EXTRACTED ENTRIES Block Start
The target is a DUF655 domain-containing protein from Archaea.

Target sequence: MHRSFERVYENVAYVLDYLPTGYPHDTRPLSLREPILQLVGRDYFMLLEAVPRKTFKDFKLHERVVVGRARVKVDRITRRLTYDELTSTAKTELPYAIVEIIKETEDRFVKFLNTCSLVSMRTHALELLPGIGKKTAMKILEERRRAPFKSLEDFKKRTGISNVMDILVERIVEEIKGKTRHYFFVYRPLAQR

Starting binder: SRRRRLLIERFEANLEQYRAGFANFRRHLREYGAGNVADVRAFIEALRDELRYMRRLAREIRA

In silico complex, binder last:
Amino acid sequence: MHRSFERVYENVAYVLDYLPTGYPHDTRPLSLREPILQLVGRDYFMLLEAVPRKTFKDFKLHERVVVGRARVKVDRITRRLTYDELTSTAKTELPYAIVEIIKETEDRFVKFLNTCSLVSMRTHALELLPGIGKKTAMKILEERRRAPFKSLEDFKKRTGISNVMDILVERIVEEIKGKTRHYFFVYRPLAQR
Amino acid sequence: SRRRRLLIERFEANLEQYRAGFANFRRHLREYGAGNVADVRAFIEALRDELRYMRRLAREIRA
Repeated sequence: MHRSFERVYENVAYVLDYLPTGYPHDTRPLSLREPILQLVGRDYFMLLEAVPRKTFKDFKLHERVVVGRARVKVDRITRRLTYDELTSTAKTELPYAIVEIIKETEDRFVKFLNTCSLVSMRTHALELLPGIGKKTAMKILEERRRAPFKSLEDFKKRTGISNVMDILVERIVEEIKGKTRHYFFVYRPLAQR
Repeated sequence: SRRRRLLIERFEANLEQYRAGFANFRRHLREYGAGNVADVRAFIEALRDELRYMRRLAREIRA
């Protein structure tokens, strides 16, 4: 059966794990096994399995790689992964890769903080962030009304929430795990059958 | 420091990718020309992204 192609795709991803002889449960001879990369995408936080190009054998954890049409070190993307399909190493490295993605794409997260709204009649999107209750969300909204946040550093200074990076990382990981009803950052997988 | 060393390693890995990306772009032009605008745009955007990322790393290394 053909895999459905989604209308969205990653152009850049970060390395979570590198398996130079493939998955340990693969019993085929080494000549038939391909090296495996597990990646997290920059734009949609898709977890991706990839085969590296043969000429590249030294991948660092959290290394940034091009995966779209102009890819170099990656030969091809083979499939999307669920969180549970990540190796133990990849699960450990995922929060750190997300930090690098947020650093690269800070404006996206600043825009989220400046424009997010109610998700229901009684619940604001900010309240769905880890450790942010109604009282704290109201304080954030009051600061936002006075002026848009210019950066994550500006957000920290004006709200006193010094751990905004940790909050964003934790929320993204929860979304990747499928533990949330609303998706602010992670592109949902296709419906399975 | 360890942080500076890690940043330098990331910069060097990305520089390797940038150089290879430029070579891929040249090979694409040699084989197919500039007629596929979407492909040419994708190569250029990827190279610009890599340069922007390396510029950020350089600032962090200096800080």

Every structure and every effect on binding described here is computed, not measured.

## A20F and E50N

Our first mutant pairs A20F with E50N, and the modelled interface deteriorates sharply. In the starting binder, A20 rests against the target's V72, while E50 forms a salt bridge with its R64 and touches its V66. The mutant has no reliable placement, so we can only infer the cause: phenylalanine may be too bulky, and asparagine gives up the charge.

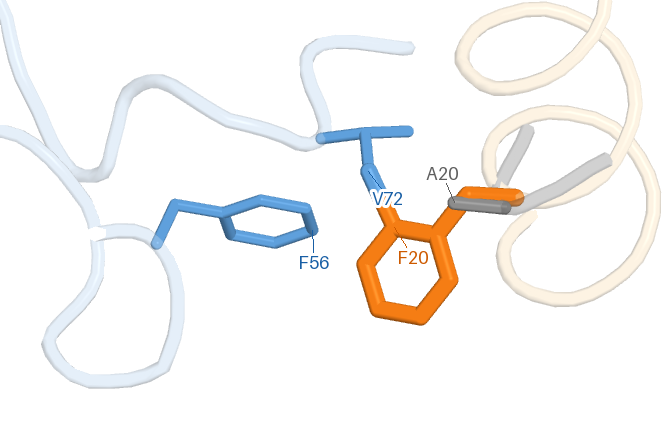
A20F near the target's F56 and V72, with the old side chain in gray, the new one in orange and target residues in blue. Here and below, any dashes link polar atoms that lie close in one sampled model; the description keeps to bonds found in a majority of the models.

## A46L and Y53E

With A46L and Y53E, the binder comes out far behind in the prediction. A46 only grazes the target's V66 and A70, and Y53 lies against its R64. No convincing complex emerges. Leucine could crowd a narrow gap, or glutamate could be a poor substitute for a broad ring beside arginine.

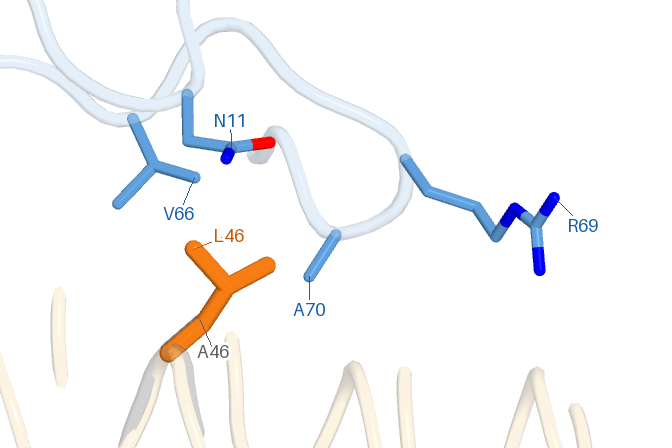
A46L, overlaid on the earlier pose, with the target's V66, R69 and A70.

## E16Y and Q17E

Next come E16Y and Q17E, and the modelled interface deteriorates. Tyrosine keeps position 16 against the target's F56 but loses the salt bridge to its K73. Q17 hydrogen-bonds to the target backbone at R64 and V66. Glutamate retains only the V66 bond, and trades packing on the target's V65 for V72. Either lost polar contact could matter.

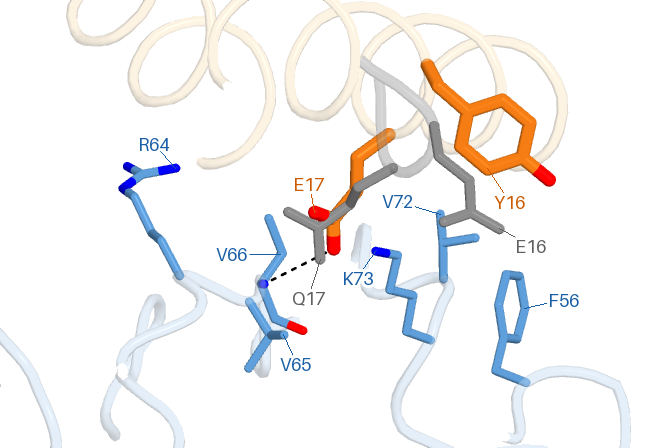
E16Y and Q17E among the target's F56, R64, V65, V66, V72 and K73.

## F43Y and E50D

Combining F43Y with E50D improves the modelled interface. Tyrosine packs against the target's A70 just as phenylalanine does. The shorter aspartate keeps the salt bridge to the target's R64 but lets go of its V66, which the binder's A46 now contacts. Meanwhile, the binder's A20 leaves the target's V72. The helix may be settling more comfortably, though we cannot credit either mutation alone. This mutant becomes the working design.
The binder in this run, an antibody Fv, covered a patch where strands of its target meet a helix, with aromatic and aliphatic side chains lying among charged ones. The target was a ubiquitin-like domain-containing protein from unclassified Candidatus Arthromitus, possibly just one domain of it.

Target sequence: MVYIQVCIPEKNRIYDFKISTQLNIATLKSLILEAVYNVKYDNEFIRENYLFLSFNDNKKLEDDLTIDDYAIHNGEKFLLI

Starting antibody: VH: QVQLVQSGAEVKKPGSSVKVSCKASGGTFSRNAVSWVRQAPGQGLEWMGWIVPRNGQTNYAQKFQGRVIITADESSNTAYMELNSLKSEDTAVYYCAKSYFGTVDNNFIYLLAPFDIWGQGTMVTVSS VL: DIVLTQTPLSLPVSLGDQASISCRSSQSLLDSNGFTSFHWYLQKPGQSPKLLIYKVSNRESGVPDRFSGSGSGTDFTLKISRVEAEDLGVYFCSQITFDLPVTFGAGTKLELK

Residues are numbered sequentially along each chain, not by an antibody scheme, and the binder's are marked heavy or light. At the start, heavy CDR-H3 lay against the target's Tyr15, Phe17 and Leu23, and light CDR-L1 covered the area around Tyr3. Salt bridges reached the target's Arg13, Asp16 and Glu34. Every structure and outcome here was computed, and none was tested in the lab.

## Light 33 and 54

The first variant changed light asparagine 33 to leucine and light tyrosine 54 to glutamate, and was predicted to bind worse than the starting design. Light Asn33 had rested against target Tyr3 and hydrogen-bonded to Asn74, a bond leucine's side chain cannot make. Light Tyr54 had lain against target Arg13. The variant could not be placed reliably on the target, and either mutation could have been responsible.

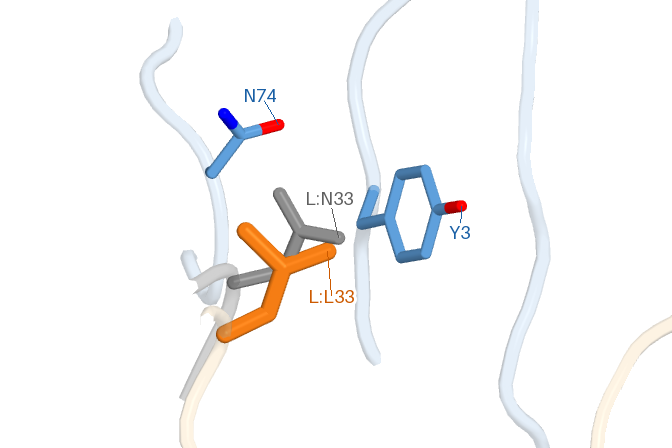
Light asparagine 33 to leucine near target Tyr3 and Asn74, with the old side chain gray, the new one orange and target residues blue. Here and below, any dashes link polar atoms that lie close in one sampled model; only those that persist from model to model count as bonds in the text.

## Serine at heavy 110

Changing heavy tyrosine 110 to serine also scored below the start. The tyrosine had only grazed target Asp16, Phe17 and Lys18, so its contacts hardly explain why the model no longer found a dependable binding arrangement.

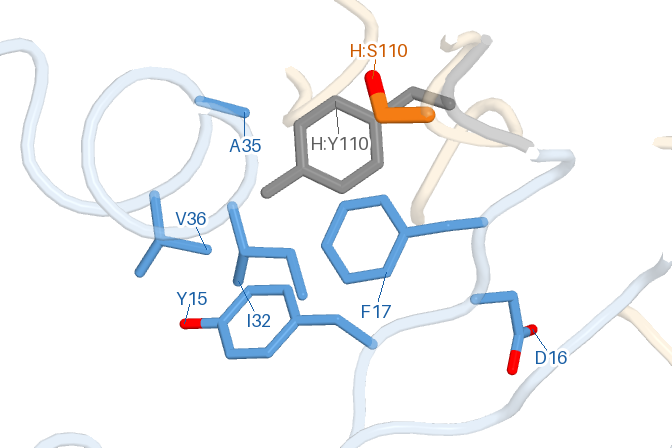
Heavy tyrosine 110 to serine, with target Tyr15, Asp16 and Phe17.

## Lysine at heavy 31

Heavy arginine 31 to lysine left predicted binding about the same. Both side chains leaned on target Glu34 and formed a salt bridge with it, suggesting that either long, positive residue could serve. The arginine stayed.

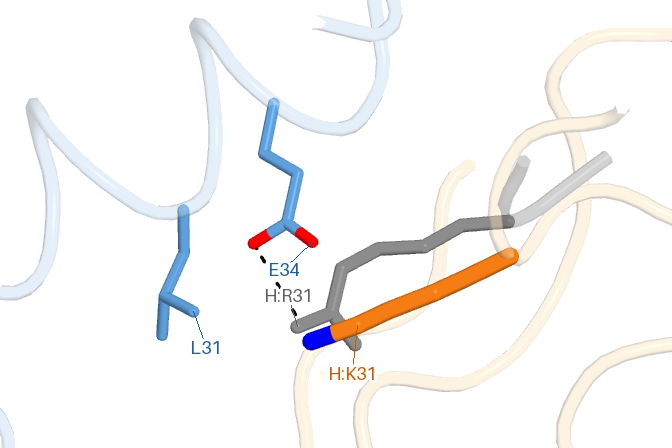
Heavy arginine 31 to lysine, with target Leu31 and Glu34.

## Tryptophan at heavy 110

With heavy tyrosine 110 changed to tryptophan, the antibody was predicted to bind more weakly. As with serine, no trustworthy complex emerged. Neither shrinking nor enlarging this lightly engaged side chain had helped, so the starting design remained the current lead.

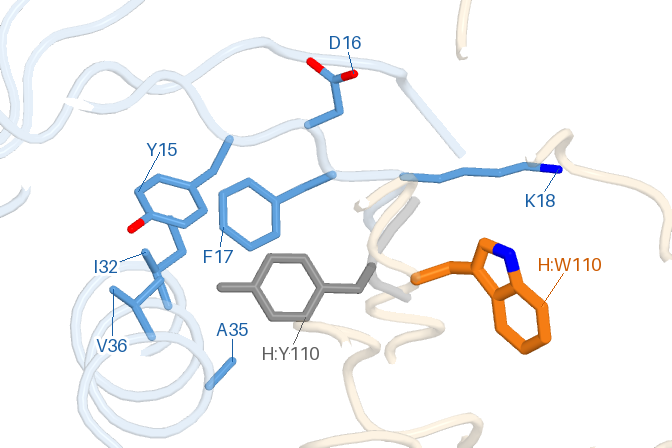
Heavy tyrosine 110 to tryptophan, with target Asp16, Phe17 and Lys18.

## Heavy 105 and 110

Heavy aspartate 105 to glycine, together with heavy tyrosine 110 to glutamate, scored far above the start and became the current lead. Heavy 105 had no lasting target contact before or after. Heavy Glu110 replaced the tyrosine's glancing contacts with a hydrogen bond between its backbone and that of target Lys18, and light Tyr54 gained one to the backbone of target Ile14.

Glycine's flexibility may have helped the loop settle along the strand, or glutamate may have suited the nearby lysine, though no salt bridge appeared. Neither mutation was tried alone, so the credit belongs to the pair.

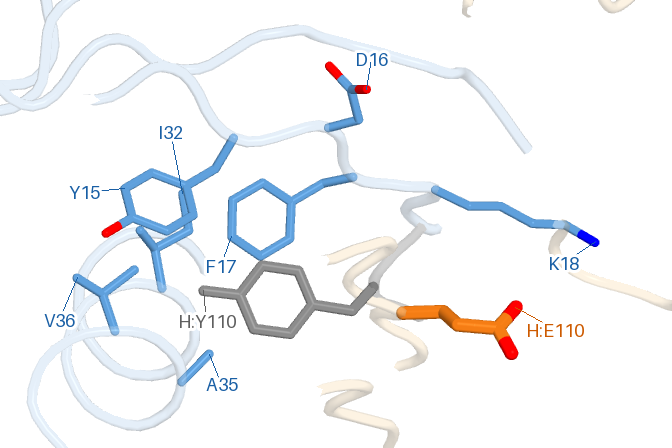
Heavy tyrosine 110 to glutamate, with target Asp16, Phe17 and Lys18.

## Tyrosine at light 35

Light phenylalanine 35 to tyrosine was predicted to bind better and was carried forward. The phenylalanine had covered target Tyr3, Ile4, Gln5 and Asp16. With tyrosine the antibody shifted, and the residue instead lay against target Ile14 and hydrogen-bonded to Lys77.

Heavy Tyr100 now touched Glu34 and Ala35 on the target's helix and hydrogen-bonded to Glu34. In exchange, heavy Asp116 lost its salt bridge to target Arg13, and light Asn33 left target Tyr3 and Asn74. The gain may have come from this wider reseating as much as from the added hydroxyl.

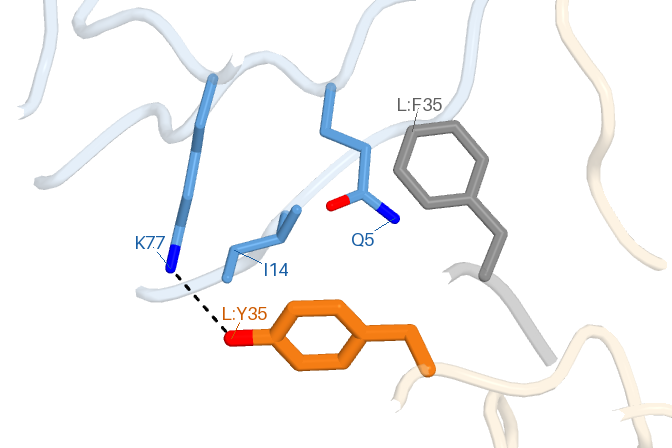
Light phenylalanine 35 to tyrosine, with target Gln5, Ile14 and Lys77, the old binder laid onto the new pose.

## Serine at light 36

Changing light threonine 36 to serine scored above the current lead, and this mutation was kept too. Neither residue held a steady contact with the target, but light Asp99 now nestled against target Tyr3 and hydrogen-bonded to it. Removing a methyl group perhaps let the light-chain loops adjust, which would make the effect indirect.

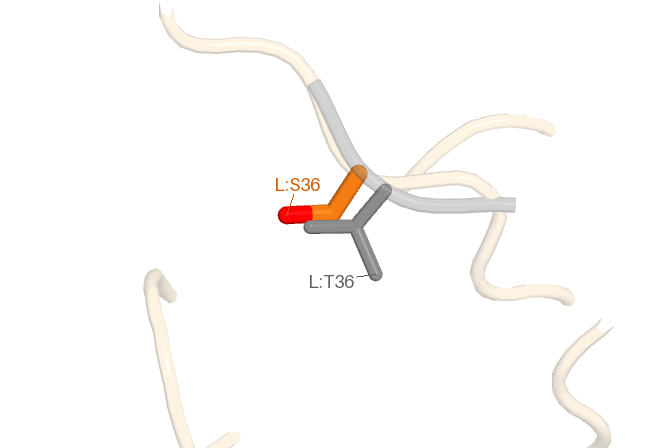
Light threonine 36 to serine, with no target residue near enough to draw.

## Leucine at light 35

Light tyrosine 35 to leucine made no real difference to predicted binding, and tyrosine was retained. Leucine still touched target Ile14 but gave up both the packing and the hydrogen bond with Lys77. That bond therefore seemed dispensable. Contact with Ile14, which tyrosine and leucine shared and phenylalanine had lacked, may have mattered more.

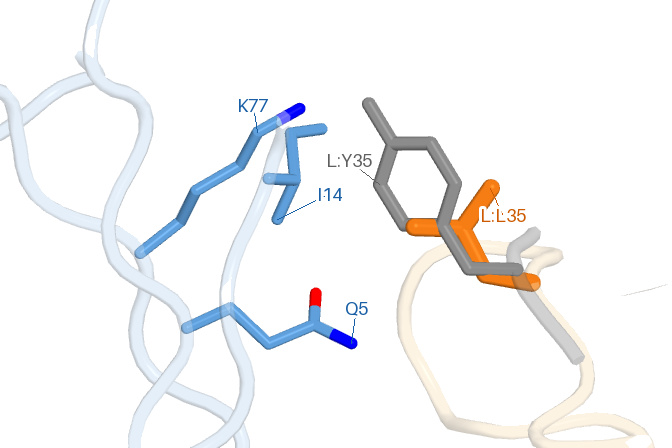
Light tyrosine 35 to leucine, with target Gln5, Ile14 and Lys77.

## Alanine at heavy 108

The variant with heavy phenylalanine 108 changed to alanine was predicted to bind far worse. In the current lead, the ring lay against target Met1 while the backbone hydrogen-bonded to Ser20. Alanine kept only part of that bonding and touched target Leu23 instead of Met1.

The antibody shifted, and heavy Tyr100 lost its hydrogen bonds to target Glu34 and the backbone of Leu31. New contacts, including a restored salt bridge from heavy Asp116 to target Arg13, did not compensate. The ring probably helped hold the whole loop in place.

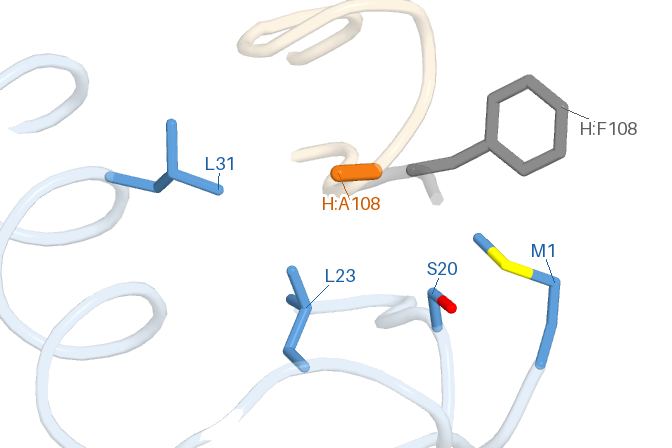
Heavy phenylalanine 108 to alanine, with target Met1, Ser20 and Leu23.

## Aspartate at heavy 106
EXTRACTED ENTRIES Block End
(ACTION ITEM) Gather each line of the records holding the string "helped".

(YOUR SOLUTION)
With heavy tyrosine 110 changed to tryptophan, the antibody was predicted to bind more weakly. As with serine, no trustworthy complex emerged. Neither shrinking nor enlarging this lightly engaged side chain had helped, so the starting design remained the current lead.
Glycine's flexibility may have helped the loop settle along the strand, or glutamate may have suited the nearby lysine, though no salt bridge appeared. Neither mutation was tried alone, so the credit belongs to the pair.
The antibody shifted, and heavy Tyr100 lost its hydrogen bonds to target Glu34 and the backbone of Leu31. New contacts, including a restored salt bridge from heavy Asp116 to target Arg13, did not compensate. The ring probably helped hold the whole loop in place.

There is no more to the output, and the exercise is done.